Work instructions — Please retype the entries that follow exactly as they are, leaving the images behind.

------------

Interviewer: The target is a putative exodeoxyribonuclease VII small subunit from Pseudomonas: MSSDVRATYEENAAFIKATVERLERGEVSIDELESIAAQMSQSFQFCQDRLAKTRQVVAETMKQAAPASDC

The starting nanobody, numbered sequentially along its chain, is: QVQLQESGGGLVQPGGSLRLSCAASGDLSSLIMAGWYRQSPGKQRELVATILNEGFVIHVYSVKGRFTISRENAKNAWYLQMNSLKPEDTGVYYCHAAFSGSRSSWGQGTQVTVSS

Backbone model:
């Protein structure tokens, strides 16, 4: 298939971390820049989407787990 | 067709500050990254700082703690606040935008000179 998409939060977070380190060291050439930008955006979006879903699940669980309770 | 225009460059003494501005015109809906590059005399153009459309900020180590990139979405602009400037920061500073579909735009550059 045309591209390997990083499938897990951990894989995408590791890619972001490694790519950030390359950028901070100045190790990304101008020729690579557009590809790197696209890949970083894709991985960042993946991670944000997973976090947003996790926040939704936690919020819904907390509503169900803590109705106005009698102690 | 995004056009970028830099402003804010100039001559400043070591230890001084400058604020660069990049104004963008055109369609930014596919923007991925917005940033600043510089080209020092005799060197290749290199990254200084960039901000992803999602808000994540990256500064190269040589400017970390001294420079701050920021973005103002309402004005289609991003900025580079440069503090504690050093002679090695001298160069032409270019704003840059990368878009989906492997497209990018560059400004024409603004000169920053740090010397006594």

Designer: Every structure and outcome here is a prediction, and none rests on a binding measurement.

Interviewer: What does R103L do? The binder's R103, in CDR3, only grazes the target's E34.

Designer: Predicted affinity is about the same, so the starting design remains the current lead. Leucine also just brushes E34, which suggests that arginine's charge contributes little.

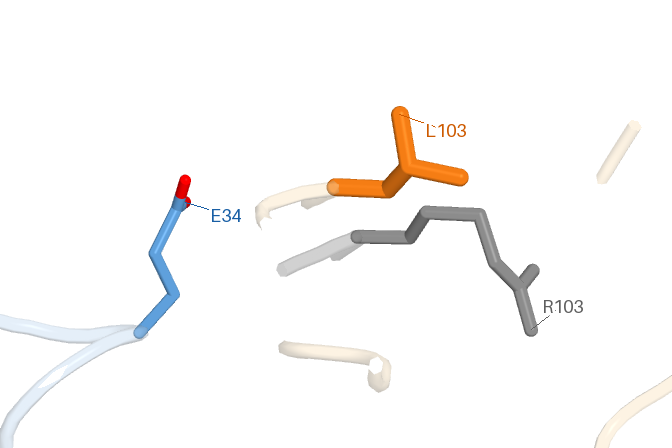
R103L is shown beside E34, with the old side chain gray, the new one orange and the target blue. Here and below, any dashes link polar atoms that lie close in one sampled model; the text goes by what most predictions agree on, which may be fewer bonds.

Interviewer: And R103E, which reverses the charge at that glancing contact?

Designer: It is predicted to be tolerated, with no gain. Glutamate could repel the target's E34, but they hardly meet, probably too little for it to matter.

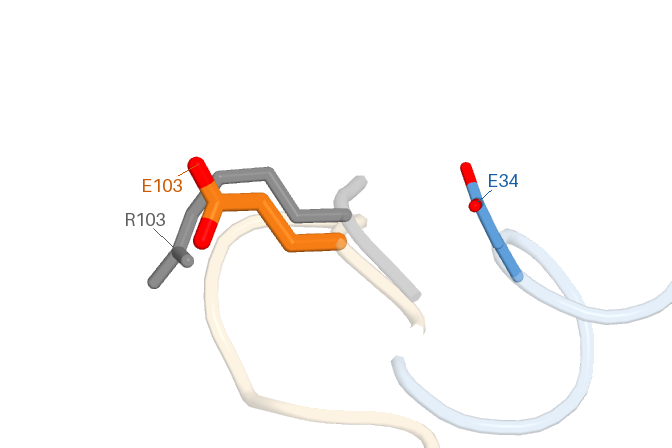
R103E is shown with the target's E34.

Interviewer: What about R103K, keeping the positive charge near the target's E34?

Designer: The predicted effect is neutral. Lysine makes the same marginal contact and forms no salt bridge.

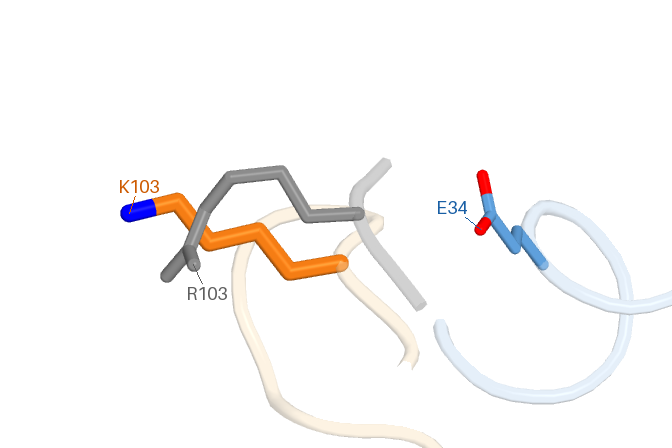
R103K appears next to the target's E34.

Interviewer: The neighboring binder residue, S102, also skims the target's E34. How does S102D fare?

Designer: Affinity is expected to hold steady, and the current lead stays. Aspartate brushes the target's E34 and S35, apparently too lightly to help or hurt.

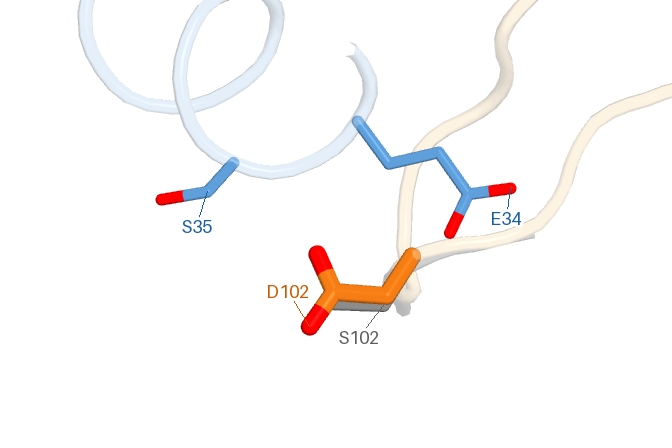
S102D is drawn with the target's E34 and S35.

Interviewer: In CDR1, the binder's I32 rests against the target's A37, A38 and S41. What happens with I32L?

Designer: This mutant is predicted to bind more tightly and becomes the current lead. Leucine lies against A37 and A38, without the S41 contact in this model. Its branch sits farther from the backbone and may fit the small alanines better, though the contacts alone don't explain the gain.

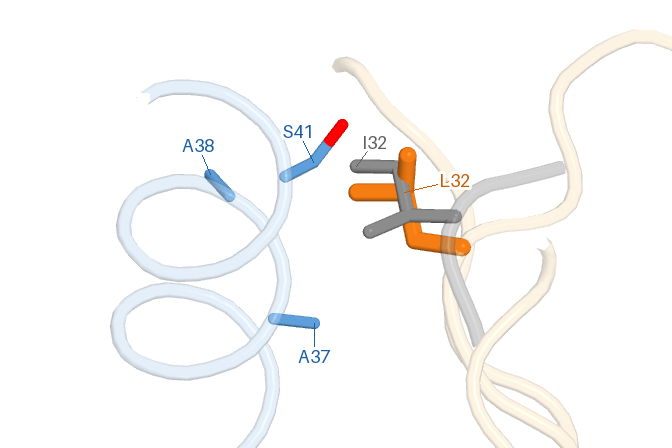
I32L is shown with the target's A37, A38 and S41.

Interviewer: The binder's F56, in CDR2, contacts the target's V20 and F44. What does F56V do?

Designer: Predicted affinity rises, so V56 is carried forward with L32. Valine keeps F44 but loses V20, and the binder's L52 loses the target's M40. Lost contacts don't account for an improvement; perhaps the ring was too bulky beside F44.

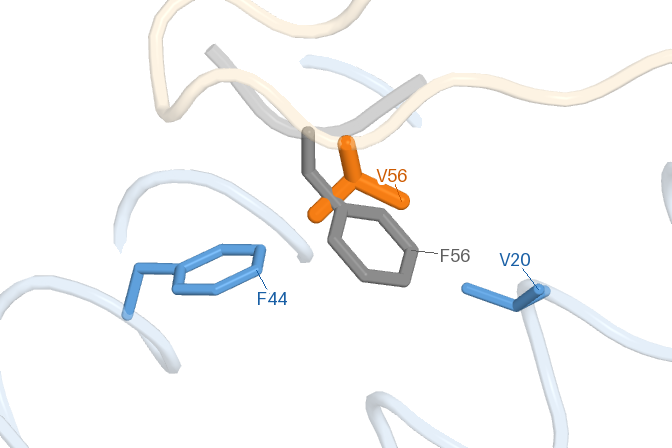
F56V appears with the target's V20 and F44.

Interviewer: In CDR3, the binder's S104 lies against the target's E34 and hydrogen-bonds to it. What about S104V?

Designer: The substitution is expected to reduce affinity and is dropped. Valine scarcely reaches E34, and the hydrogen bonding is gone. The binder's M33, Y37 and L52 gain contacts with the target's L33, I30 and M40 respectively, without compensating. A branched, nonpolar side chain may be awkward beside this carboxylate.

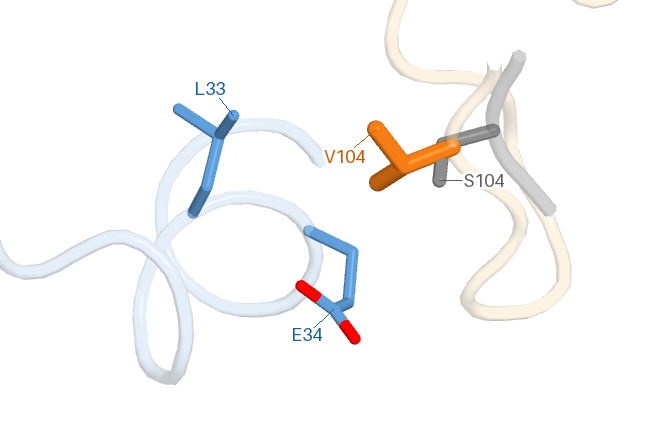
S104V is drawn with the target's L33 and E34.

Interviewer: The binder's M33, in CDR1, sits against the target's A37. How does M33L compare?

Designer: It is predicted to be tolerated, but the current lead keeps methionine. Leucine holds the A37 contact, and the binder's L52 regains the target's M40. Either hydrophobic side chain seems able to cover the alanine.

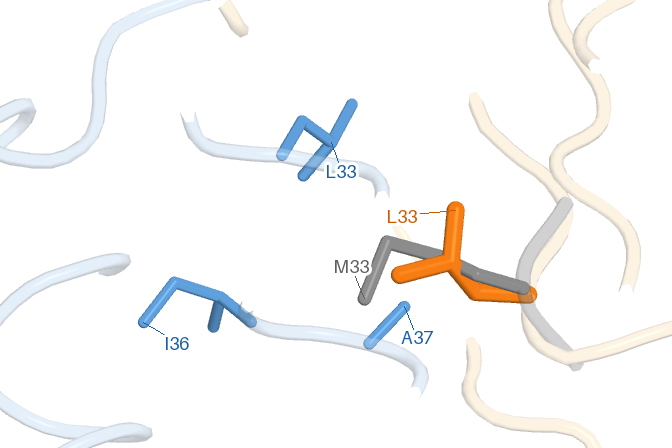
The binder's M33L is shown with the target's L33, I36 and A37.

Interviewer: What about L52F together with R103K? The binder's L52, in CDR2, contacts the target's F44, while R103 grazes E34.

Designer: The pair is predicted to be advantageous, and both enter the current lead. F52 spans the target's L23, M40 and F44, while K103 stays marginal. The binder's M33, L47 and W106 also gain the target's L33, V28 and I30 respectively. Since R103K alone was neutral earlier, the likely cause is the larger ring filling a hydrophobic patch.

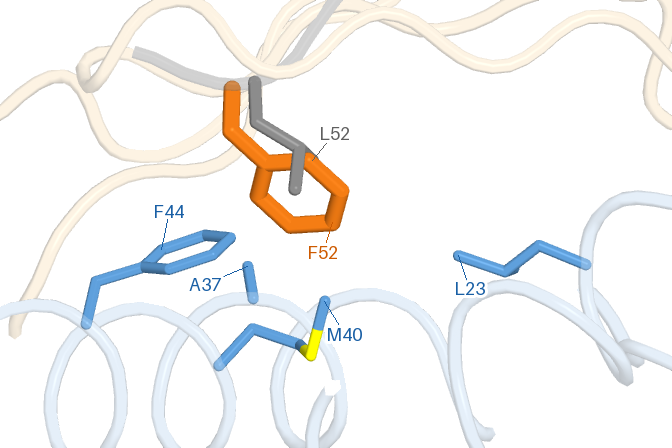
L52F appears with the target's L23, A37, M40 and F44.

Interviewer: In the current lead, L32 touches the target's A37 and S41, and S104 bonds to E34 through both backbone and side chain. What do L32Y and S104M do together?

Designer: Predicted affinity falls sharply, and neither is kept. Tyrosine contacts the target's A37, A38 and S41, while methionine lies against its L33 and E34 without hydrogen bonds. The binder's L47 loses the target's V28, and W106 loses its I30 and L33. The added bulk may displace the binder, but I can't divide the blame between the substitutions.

------------

Exercise response —
Interviewer: The target is a putative exodeoxyribonuclease VII small subunit from Pseudomonas: MSSDVRATYEENAAFIKATVERLERGEVSIDELESIAAQMSQSFQFCQDRLAKTRQVVAETMKQAAPASDC

The starting nanobody, numbered sequentially along its chain, is: QVQLQESGGGLVQPGGSLRLSCAASGDLSSLIMAGWYRQSPGKQRELVATILNEGFVIHVYSVKGRFTISRENAKNAWYLQMNSLKPEDTGVYYCHAAFSGSRSSWGQGTQVTVSS

Backbone model:
């Protein structure tokens, strides 16, 4: 298939971390820049989407787990 | 067709500050990254700082703690606040935008000179 998409939060977070380190060291050439930008955006979006879903699940669980309770 | 225009460059003494501005015109809906590059005399153009459309900020180590990139979405602009400037920061500073579909735009550059 045309591209390997990083499938897990951990894989995408590791890619972001490694790519950030390359950028901070100045190790990304101008020729690579557009590809790197696209890949970083894709991985960042993946991670944000997973976090947003996790926040939704936690919020819904907390509503169900803590109705106005009698102690 | 995004056009970028830099402003804010100039001559400043070591230890001084400058604020660069990049104004963008055109369609930014596919923007991925917005940033600043510089080209020092005799060197290749290199990254200084960039901000992803999602808000994540990256500064190269040589400017970390001294420079701050920021973005103002309402004005289609991003900025580079440069503090504690050093002679090695001298160069032409270019704003840059990368878009989906492997497209990018560059400004024409603004000169920053740090010397006594």

Designer: Every structure and outcome here is a prediction, and none rests on a binding measurement.

Interviewer: What does R103L do? The binder's R103, in CDR3, only grazes the target's E34.

Designer: Predicted affinity is about the same, so the starting design remains the current lead. Leucine also just brushes E34, which suggests that arginine's charge contributes little.

R103L is shown beside E34, with the old side chain gray, the new one orange and the target blue. Here and below, any dashes link polar atoms that lie close in one sampled model; the text goes by what most predictions agree on, which may be fewer bonds.

Interviewer: And R103E, which reverses the charge at that glancing contact?

Designer: It is predicted to be tolerated, with no gain. Glutamate could repel the target's E34, but they hardly meet, probably too little for it to matter.

R103E is shown with the target's E34.

Interviewer: What about R103K, keeping the positive charge near the target's E34?

Designer: The predicted effect is neutral. Lysine makes the same marginal contact and forms no salt bridge.

R103K appears next to the target's E34.

Interviewer: The neighboring binder residue, S102, also skims the target's E34. How does S102D fare?

Designer: Affinity is expected to hold steady, and the current lead stays. Aspartate brushes the target's E34 and S35, apparently too lightly to help or hurt.

S102D is drawn with the target's E34 and S35.

Interviewer: In CDR1, the binder's I32 rests against the target's A37, A38 and S41. What happens with I32L?

Designer: This mutant is predicted to bind more tightly and becomes the current lead. Leucine lies against A37 and A38, without the S41 contact in this model. Its branch sits farther from the backbone and may fit the small alanines better, though the contacts alone don't explain the gain.

I32L is shown with the target's A37, A38 and S41.

Interviewer: The binder's F56, in CDR2, contacts the target's V20 and F44. What does F56V do?

Designer: Predicted affinity rises, so V56 is carried forward with L32. Valine keeps F44 but loses V20, and the binder's L52 loses the target's M40. Lost contacts don't account for an improvement; perhaps the ring was too bulky beside F44.

F56V appears with the target's V20 and F44.

Interviewer: In CDR3, the binder's S104 lies against the target's E34 and hydrogen-bonds to it. What about S104V?

Designer: The substitution is expected to reduce affinity and is dropped. Valine scarcely reaches E34, and the hydrogen bonding is gone. The binder's M33, Y37 and L52 gain contacts with the target's L33, I30 and M40 respectively, without compensating. A branched, nonpolar side chain may be awkward beside this carboxylate.

S104V is drawn with the target's L33 and E34.

Interviewer: The binder's M33, in CDR1, sits against the target's A37. How does M33L compare?

Designer: It is predicted to be tolerated, but the current lead keeps methionine. Leucine holds the A37 contact, and the binder's L52 regains the target's M40. Either hydrophobic side chain seems able to cover the alanine.

The binder's M33L is shown with the target's L33, I36 and A37.

Interviewer: What about L52F together with R103K? The binder's L52, in CDR2, contacts the target's F44, while R103 grazes E34.

Designer: The pair is predicted to be advantageous, and both enter the current lead. F52 spans the target's L23, M40 and F44, while K103 stays marginal. The binder's M33, L47 and W106 also gain the target's L33, V28 and I30 respectively. Since R103K alone was neutral earlier, the likely cause is the larger ring filling a hydrophobic patch.

L52F appears with the target's L23, A37, M40 and F44.

Interviewer: In the current lead, L32 touches the target's A37 and S41, and S104 bonds to E34 through both backbone and side chain. What do L32Y and S104M do together?

Designer: Predicted affinity falls sharply, and neither is kept. Tyrosine contacts the target's A37, A38 and S41, while methionine lies against its L33 and E34 without hydrogen bonds. The binder's L47 loses the target's V28, and W106 loses its I30 and L33. The added bulk may displace the binder, but I can't divide the blame between the substitutions.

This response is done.